# TASK DIRECTIONS:
In the records below, reproduce exactly the lines from the one containing "Q: Where do Glu5→Lys" through the one containing "Q: Do Met16→Asn, Phe31→Arg", both included, and omit the pictures.

===== THE DATA

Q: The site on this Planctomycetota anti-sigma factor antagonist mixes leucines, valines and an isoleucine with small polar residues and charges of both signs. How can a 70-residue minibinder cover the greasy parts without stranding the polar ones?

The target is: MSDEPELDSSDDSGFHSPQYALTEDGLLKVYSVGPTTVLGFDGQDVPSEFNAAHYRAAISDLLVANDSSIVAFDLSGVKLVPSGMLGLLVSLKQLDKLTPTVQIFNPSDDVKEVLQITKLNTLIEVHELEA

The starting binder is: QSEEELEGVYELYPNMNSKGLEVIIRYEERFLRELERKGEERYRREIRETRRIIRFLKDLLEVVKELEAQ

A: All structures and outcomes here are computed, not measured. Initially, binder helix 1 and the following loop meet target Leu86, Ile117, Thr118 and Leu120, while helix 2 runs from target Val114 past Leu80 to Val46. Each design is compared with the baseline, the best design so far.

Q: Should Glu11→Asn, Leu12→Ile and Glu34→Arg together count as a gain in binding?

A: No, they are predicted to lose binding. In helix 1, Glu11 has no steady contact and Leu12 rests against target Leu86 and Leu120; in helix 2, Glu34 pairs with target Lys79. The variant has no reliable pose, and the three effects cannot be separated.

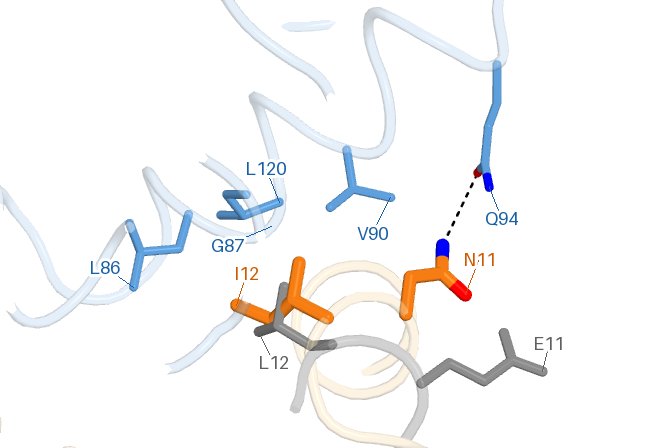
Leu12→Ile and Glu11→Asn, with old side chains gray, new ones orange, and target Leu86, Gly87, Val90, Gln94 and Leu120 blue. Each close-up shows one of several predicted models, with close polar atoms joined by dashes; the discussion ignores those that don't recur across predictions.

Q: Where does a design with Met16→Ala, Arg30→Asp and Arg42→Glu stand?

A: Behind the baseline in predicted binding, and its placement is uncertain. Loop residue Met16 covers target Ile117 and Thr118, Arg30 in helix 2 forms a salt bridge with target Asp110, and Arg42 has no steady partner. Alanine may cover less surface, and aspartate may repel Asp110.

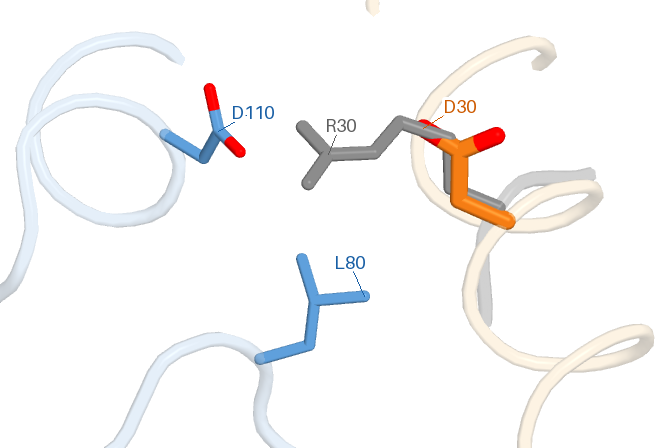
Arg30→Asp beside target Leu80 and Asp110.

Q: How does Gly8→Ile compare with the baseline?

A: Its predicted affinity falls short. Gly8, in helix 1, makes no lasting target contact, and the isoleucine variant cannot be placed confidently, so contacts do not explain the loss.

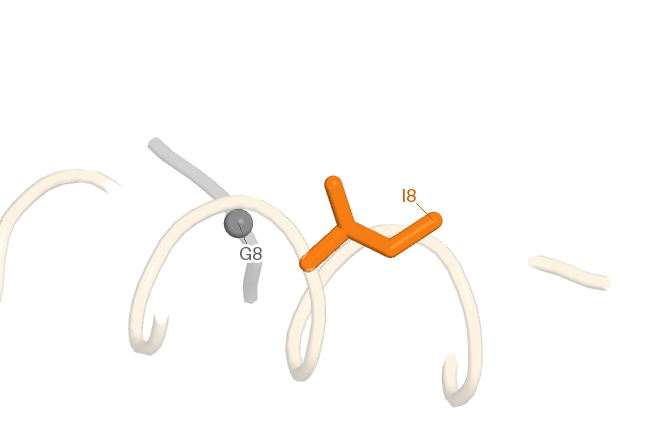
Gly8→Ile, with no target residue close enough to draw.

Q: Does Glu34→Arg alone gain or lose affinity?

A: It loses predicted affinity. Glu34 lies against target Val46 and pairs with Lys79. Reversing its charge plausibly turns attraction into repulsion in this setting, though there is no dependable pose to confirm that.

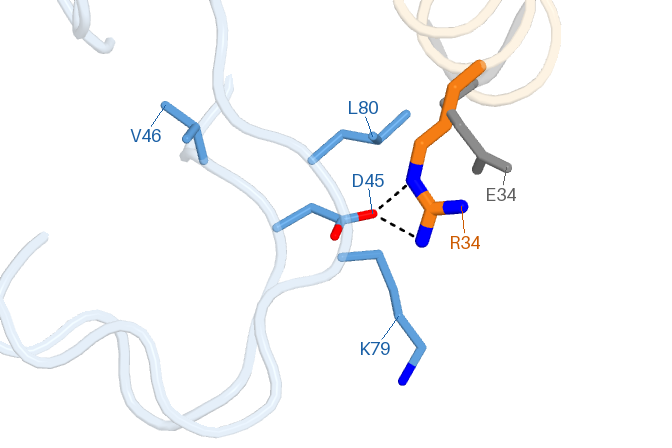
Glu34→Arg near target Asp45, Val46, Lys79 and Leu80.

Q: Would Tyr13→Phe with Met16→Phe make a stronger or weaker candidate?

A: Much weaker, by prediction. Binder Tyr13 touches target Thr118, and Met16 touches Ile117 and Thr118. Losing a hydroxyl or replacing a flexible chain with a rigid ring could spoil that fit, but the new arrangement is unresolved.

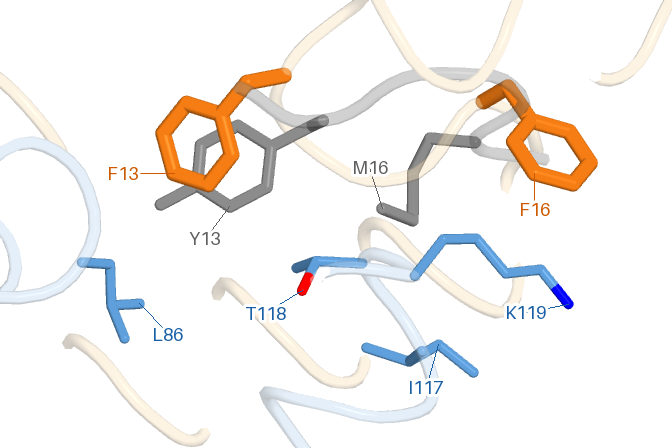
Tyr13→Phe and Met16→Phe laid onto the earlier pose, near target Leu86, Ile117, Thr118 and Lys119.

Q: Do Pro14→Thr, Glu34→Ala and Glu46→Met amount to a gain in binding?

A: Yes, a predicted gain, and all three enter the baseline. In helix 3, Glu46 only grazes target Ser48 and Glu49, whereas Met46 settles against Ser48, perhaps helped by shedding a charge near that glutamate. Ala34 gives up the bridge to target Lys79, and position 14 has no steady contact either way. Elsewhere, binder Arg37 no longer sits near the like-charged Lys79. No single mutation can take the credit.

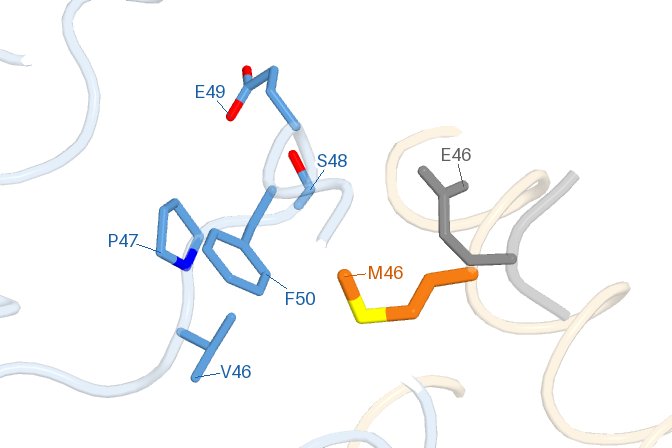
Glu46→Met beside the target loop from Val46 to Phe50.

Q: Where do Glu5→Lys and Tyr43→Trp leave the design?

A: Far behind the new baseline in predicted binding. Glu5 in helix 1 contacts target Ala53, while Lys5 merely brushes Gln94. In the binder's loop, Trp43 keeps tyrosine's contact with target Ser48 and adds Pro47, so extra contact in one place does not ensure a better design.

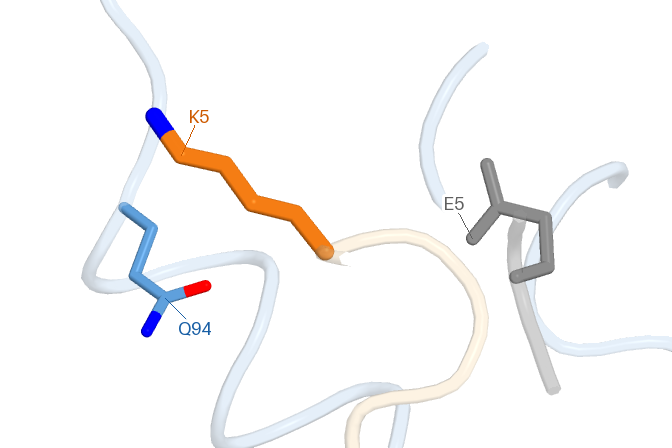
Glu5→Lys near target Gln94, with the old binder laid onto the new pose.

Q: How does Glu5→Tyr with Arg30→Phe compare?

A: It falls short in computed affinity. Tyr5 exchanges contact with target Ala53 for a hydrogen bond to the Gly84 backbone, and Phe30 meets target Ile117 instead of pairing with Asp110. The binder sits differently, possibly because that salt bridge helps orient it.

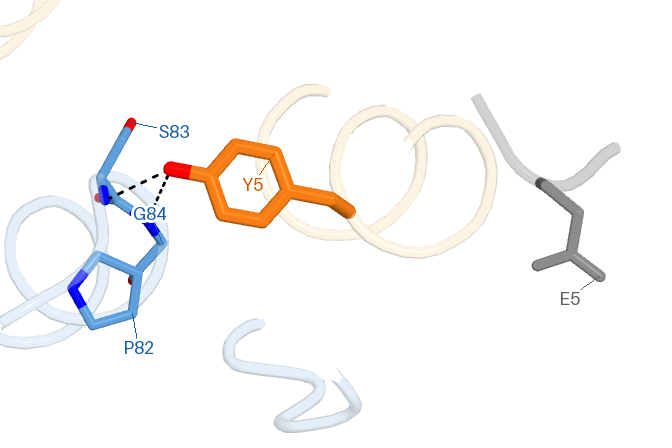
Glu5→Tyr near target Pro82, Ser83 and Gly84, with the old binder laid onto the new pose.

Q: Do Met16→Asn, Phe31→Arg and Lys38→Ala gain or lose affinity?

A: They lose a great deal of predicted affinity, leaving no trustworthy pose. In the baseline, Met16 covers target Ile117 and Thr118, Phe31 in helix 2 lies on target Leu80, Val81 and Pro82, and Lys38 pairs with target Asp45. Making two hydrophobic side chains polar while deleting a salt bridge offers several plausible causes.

==========

# COMPLETED TASK:
Q: Where do Glu5→Lys and Tyr43→Trp leave the design?

A: Far behind the new baseline in predicted binding. Glu5 in helix 1 contacts target Ala53, while Lys5 merely brushes Gln94. In the binder's loop, Trp43 keeps tyrosine's contact with target Ser48 and adds Pro47, so extra contact in one place does not ensure a better design.

Glu5→Lys near target Gln94, with the old binder laid onto the new pose.

Q: How does Glu5→Tyr with Arg30→Phe compare?

A: It falls short in computed affinity. Tyr5 exchanges contact with target Ala53 for a hydrogen bond to the Gly84 backbone, and Phe30 meets target Ile117 instead of pairing with Asp110. The binder sits differently, possibly because that salt bridge helps orient it.

Glu5→Tyr near target Pro82, Ser83 and Gly84, with the old binder laid onto the new pose.

Q: Do Met16→Asn, Phe31→Arg and Lys38→Ala gain or lose affinity?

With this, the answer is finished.